# The Unapologetic Mathematician

## Generalized Eigenvectors

Sorry for the delay, but exam time is upon us, or at least my college algebra class.

Anyhow, we’ve established that distinct eigenvalues allow us to diagonalize a matrix, but repeated eigenvalues cause us problems. We need to generalize the concept of eigenvectors somewhat.
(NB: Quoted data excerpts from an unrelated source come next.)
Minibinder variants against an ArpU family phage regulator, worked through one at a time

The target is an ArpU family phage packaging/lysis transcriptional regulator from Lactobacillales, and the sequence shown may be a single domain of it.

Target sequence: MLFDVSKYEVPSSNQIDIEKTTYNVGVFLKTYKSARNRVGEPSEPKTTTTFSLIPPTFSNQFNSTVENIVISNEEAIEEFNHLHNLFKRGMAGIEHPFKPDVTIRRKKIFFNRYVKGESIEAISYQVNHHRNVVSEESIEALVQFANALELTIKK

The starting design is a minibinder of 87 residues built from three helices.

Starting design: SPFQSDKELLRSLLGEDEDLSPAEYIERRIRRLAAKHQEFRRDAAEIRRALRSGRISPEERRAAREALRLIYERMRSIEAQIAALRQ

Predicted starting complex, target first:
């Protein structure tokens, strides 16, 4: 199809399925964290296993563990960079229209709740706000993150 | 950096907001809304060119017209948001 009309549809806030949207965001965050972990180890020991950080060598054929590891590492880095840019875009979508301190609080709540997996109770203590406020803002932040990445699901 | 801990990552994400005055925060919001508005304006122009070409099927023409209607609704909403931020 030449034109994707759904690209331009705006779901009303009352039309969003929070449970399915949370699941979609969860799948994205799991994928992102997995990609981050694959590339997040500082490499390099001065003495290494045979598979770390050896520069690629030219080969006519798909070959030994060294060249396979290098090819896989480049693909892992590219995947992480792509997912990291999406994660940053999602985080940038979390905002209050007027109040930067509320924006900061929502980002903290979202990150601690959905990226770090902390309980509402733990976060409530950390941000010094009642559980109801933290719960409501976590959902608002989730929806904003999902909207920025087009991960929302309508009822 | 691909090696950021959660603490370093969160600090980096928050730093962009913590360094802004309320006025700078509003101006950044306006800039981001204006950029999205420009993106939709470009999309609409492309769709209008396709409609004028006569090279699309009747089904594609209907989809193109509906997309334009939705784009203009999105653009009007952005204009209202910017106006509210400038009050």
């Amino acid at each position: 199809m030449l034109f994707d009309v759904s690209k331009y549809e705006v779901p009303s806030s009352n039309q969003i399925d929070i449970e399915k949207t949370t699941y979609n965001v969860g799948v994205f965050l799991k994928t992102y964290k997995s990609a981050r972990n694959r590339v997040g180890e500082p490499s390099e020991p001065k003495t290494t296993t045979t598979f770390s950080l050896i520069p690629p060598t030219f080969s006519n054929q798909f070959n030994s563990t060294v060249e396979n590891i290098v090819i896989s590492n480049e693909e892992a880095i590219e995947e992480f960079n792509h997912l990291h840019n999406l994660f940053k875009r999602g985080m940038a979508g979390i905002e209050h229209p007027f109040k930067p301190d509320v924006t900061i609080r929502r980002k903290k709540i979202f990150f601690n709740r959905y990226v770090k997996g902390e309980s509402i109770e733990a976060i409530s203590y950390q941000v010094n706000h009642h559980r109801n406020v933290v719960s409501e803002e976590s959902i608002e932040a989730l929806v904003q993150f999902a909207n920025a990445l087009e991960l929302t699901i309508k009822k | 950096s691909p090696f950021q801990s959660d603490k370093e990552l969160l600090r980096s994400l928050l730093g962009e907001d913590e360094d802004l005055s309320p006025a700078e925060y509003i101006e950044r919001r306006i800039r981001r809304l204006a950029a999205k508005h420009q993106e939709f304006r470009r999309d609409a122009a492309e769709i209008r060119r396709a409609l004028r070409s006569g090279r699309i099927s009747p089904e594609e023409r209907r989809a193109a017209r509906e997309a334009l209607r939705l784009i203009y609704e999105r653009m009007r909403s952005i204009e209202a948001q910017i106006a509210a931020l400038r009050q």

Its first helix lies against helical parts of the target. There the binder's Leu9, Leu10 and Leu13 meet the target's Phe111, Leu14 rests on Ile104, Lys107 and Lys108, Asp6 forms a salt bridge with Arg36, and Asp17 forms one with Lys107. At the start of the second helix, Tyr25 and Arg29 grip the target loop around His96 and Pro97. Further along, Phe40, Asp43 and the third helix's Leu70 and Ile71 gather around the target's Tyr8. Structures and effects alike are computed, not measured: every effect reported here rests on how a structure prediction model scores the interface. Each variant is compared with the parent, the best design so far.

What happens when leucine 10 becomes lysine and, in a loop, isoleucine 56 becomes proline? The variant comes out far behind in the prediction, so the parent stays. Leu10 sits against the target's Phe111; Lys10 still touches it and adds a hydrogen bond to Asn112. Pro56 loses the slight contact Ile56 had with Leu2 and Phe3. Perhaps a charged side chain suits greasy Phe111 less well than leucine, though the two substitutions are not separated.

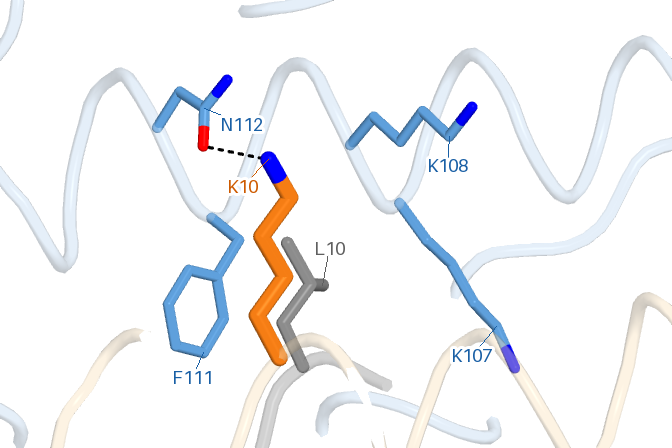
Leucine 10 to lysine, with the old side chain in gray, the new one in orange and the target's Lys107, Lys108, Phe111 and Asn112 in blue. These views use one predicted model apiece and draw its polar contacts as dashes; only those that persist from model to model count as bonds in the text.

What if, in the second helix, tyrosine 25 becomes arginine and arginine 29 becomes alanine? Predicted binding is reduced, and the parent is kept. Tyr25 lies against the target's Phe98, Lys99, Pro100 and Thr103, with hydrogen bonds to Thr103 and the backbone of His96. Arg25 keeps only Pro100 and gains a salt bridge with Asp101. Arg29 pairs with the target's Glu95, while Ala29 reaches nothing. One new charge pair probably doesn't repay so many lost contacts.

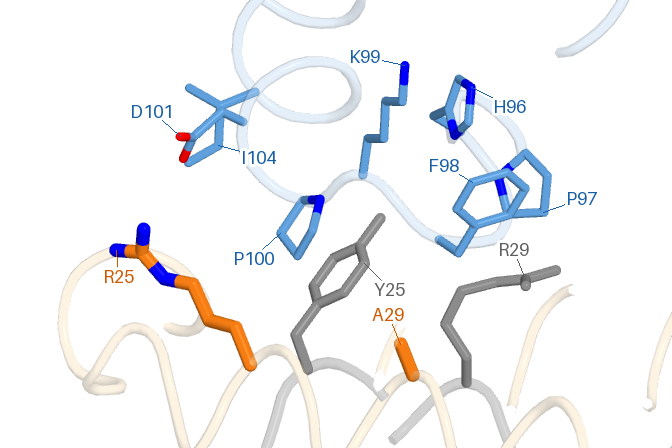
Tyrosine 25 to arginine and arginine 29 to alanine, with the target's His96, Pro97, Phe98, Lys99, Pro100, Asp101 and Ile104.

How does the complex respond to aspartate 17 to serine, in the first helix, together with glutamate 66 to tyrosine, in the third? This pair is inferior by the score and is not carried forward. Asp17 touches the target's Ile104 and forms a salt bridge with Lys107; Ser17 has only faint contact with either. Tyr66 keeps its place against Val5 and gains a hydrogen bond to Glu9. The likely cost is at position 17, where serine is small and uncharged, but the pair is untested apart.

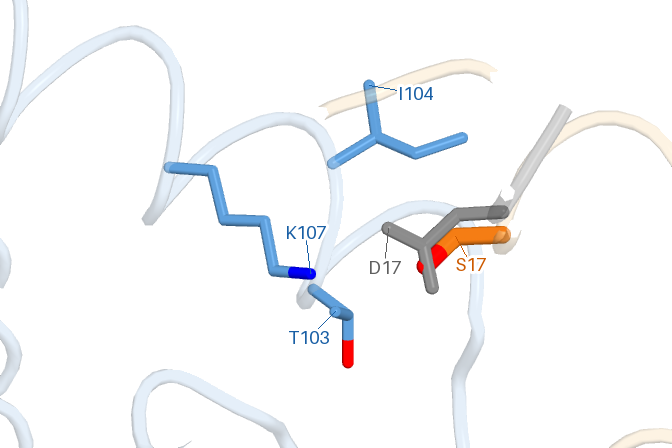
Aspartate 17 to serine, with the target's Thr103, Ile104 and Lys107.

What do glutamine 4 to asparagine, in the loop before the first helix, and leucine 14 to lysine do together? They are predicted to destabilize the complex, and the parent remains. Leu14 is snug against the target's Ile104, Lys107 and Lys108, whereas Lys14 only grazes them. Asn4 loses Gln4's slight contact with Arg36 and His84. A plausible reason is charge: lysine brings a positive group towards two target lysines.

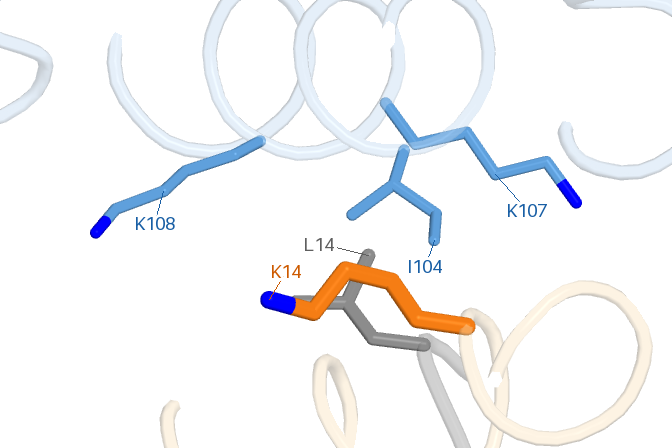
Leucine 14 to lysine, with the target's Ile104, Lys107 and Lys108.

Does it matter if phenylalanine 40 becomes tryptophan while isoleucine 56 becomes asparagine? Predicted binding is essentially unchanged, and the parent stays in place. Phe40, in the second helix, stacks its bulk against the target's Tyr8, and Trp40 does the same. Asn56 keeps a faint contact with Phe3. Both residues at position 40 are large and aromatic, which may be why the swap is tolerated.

First of all, since an eigenspace generalizes a kernel, let’s consider a situation where we repeat the eigenvalue ${0}$: $\displaystyle\begin{pmatrix}{0}&1\\{0}&{0}\end{pmatrix}$

This kills off the vector $\begin{pmatrix}1\\{0}\end{pmatrix}$ right away. But the vector $\begin{pmatrix}{0}\\1\end{pmatrix}$ gets sent to $\begin{pmatrix}1\\{0}\end{pmatrix}$, where it can be killed by a second application of the matrix. So while there may not be two independent eigenvectors with eigenvalue ${0}$, there can be another vector that is eventually killed off by repeated applications of the matrix.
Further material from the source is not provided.